▸ Work instructions
The records follow. Filter them to the lines that hold "Drosophila".
** Data supplied follows **
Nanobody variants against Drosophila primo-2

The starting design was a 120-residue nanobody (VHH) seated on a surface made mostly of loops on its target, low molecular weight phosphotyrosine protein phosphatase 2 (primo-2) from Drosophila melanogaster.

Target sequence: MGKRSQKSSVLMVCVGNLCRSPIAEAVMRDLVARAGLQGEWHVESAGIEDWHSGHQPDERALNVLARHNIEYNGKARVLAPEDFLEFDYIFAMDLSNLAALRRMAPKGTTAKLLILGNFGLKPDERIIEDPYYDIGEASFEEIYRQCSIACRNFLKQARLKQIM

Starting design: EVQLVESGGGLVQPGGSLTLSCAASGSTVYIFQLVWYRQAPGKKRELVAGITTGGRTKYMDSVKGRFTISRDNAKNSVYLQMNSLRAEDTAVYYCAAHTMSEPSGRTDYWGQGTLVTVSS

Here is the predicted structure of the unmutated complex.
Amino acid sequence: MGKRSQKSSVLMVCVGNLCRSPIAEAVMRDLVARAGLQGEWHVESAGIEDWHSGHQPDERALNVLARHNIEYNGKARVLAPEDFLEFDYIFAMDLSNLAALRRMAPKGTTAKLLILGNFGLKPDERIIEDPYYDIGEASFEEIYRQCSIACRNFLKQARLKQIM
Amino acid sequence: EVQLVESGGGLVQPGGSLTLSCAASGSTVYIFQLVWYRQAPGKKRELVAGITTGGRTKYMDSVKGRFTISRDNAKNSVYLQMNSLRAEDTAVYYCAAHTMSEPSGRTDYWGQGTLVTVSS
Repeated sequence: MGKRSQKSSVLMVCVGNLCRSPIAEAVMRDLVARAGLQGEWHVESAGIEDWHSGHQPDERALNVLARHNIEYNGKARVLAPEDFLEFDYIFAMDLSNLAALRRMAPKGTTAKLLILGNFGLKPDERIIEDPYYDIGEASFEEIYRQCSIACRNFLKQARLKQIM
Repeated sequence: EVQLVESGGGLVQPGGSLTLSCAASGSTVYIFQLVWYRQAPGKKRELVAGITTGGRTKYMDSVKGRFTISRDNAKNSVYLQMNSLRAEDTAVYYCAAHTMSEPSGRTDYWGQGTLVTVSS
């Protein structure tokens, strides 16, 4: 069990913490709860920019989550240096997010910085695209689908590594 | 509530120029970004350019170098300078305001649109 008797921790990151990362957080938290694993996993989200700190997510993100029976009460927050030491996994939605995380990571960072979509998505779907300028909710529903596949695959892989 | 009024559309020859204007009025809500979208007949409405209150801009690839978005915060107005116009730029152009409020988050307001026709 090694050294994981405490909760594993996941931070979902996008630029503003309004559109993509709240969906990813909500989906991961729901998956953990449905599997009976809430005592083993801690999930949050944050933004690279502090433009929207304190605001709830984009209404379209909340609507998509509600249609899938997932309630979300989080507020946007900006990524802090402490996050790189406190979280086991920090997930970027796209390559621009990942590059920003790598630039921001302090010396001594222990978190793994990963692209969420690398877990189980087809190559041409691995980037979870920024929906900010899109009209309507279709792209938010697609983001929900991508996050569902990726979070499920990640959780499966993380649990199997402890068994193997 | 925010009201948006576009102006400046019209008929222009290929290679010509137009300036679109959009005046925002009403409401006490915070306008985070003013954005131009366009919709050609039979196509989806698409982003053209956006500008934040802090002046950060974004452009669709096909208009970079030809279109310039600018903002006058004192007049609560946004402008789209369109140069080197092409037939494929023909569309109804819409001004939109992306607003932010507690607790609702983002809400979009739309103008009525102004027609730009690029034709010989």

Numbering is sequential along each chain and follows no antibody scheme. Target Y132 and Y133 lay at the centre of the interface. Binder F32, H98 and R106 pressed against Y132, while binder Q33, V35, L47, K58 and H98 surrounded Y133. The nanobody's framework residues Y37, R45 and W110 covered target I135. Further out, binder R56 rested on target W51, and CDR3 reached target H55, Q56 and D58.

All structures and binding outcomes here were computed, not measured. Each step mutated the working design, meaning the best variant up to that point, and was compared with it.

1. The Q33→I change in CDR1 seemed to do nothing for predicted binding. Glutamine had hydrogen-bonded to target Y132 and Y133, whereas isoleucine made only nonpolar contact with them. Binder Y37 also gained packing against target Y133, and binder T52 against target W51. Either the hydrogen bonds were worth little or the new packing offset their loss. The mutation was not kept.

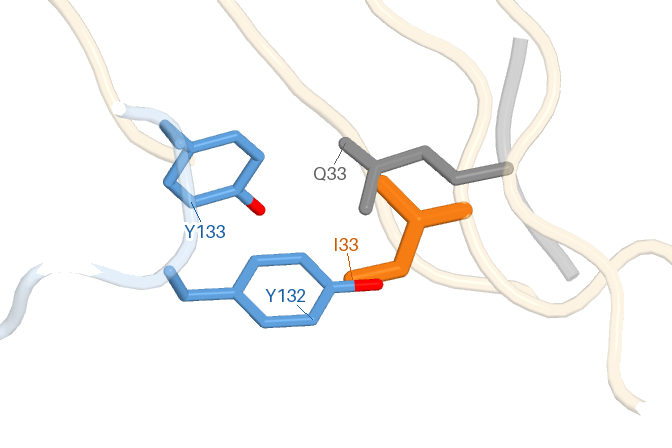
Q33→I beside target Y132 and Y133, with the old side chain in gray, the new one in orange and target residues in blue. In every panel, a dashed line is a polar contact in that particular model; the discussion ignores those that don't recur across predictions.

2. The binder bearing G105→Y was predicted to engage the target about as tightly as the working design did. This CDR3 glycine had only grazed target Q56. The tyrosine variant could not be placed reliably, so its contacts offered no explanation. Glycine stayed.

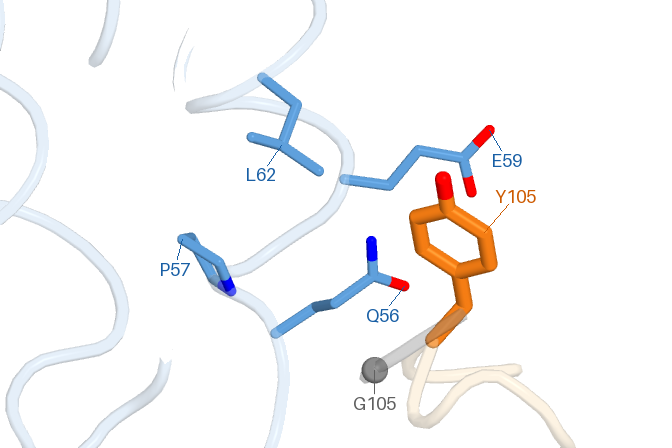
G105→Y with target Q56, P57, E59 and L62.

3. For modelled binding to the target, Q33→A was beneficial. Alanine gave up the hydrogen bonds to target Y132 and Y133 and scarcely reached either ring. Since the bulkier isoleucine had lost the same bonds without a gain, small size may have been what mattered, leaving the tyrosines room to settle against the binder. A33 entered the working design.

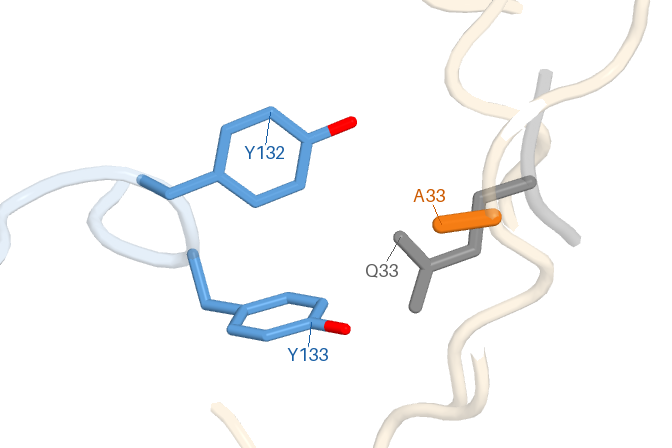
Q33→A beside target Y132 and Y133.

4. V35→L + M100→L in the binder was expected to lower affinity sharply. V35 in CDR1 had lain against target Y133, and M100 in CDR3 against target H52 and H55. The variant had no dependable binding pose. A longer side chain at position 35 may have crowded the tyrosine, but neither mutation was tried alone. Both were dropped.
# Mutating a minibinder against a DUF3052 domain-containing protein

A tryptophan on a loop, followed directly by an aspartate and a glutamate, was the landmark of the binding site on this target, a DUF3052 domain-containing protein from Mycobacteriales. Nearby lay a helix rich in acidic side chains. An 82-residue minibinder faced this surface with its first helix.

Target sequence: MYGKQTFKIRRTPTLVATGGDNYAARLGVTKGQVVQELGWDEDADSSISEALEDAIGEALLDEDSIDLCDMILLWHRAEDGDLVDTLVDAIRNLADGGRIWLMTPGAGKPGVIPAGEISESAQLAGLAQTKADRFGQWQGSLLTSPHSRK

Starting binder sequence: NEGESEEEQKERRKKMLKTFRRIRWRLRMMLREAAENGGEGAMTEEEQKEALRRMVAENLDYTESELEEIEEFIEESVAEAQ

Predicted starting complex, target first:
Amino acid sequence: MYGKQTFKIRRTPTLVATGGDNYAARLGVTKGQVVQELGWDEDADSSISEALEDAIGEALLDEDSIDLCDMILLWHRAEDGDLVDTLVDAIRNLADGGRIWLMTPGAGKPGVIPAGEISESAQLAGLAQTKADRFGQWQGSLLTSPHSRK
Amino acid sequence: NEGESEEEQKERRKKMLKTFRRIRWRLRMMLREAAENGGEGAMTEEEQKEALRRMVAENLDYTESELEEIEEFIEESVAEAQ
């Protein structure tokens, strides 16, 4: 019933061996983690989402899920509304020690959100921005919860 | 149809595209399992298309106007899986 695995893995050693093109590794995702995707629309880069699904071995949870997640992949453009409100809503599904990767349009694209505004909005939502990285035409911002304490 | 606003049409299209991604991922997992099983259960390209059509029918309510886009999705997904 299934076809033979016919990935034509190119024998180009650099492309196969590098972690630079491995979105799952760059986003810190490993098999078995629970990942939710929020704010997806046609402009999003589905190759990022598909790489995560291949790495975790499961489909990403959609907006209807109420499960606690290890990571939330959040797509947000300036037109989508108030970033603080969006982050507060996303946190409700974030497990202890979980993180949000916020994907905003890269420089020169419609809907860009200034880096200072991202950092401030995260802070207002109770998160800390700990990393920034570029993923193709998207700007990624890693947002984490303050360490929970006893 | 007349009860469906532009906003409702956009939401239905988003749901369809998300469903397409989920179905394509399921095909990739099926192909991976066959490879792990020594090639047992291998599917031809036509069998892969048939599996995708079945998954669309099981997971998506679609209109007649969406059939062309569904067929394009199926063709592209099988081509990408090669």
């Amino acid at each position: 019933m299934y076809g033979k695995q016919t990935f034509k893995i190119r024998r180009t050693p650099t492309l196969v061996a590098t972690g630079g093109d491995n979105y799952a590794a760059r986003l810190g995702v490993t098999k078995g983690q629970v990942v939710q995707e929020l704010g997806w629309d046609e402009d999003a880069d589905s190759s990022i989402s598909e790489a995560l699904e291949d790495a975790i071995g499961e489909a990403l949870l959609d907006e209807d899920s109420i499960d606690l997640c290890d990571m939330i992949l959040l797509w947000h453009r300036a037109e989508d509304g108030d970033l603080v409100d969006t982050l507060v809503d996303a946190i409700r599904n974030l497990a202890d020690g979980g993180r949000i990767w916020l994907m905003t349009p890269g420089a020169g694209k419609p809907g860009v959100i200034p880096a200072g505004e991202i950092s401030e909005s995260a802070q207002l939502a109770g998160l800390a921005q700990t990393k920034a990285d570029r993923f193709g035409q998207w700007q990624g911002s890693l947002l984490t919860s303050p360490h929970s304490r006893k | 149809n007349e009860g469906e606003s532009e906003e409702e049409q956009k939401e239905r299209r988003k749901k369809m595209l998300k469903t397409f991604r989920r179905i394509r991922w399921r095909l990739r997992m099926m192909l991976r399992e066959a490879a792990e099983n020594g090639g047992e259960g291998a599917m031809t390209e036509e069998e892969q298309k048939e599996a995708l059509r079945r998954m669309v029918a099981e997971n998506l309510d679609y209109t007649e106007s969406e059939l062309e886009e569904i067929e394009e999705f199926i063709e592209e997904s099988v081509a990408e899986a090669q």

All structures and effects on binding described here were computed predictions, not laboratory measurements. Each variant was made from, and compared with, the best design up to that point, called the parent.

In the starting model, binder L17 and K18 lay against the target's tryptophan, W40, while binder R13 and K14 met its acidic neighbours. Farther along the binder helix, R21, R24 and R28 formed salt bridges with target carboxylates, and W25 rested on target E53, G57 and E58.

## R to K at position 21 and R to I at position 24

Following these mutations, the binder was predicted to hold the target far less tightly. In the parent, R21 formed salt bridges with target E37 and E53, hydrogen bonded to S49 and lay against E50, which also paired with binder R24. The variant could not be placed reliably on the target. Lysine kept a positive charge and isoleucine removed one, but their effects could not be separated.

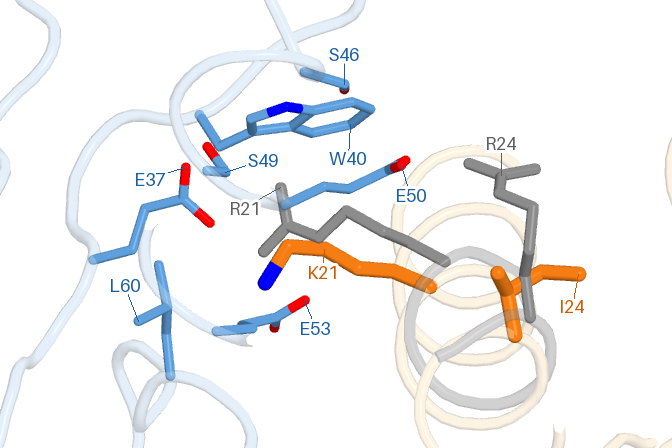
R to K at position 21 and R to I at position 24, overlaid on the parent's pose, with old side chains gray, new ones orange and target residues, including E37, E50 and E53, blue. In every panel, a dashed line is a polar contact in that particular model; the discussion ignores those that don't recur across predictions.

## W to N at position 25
** End of Data supplied **
▸ Finished exercise
Nanobody variants against Drosophila primo-2
The starting design was a 120-residue nanobody (VHH) seated on a surface made mostly of loops on its target, low molecular weight phosphotyrosine protein phosphatase 2 (primo-2) from Drosophila melanogaster.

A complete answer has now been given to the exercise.